» **Assignment**: Examine each line of the data. Copy the line if it includes the word "chain".

[Start of Attachment]

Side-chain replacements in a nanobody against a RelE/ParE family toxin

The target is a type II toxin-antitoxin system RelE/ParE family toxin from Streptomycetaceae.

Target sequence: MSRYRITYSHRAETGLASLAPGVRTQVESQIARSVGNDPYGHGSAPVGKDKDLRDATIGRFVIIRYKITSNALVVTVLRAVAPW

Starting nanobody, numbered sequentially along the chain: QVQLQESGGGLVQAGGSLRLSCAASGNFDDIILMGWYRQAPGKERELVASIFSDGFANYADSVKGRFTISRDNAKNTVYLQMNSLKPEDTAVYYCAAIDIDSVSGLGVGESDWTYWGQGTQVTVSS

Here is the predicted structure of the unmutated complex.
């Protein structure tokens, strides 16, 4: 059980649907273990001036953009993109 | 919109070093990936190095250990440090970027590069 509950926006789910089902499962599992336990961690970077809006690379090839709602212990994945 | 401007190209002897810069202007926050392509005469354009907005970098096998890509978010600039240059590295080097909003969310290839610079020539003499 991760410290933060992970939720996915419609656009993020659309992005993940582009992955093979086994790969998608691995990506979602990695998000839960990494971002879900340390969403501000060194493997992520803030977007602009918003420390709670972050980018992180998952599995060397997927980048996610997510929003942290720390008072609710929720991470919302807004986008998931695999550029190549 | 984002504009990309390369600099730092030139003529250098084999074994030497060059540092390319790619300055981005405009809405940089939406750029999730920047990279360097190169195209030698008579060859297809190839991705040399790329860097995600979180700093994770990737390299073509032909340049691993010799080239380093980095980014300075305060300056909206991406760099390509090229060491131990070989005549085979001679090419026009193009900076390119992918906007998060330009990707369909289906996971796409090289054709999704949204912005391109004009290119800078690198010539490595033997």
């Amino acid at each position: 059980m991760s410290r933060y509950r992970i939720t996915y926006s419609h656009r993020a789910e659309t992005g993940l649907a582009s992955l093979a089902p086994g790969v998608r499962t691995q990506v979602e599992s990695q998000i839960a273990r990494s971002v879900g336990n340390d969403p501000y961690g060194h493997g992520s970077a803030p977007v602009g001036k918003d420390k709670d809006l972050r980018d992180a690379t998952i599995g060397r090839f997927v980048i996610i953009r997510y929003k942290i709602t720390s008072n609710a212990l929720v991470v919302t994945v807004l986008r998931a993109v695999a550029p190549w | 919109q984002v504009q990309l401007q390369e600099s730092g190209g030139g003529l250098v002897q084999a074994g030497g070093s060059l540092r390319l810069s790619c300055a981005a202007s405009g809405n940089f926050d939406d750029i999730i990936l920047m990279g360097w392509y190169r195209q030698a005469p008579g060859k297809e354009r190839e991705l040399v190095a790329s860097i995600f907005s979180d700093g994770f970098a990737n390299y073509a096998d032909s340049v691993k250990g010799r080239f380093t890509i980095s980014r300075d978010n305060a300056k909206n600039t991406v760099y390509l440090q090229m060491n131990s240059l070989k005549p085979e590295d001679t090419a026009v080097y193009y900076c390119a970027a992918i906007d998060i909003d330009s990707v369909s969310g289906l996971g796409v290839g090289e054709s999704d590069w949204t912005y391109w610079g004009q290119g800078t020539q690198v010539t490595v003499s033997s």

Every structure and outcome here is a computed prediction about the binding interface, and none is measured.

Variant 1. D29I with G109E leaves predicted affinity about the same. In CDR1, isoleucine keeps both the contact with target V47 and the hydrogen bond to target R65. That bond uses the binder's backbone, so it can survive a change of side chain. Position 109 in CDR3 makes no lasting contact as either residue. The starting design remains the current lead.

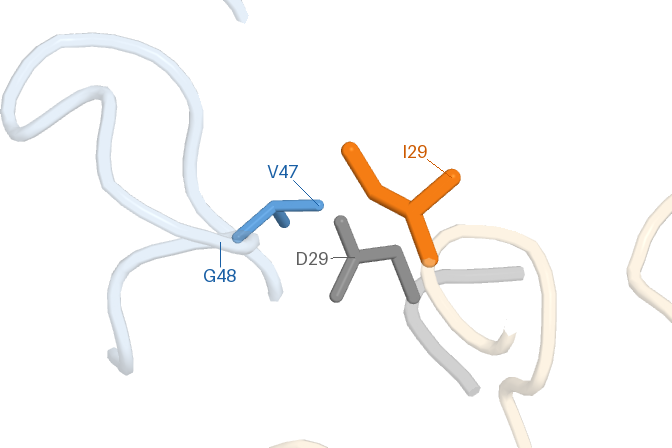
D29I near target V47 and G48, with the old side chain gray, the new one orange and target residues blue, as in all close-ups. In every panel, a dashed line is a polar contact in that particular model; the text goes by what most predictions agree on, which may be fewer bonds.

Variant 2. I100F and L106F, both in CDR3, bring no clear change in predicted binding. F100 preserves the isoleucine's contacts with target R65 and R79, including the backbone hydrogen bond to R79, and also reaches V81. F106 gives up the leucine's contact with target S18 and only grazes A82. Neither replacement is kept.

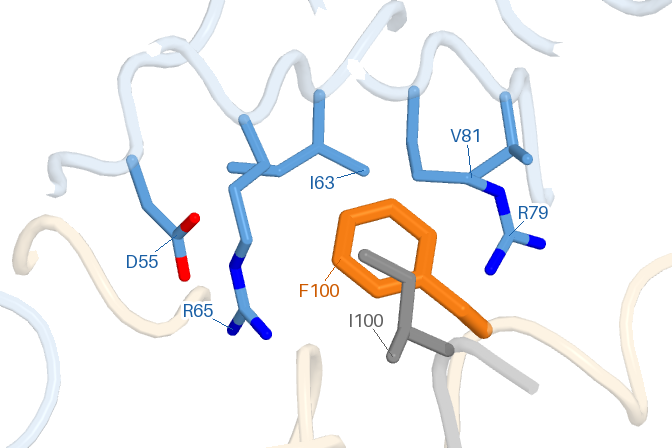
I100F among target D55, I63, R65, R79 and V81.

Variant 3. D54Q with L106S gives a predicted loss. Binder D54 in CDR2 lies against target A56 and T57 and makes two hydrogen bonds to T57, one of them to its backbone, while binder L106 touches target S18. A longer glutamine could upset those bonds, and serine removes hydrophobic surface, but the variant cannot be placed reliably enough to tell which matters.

[End of Attachment]

» **Your solution**:
Side-chain replacements in a nanobody against a RelE/ParE family toxin
Starting nanobody, numbered sequentially along the chain: QVQLQESGGGLVQAGGSLRLSCAASGNFDDIILMGWYRQAPGKERELVASIFSDGFANYADSVKGRFTISRDNAKNTVYLQMNSLKPEDTAVYYCAAIDIDSVSGLGVGESDWTYWGQGTQVTVSS
Variant 1. D29I with G109E leaves predicted affinity about the same. In CDR1, isoleucine keeps both the contact with target V47 and the hydrogen bond to target R65. That bond uses the binder's backbone, so it can survive a change of side chain. Position 109 in CDR3 makes no lasting contact as either residue. The starting design remains the current lead.
D29I near target V47 and G48, with the old side chain gray, the new one orange and target residues blue, as in all close-ups. In every panel, a dashed line is a polar contact in that particular model; the text goes by what most predictions agree on, which may be fewer bonds.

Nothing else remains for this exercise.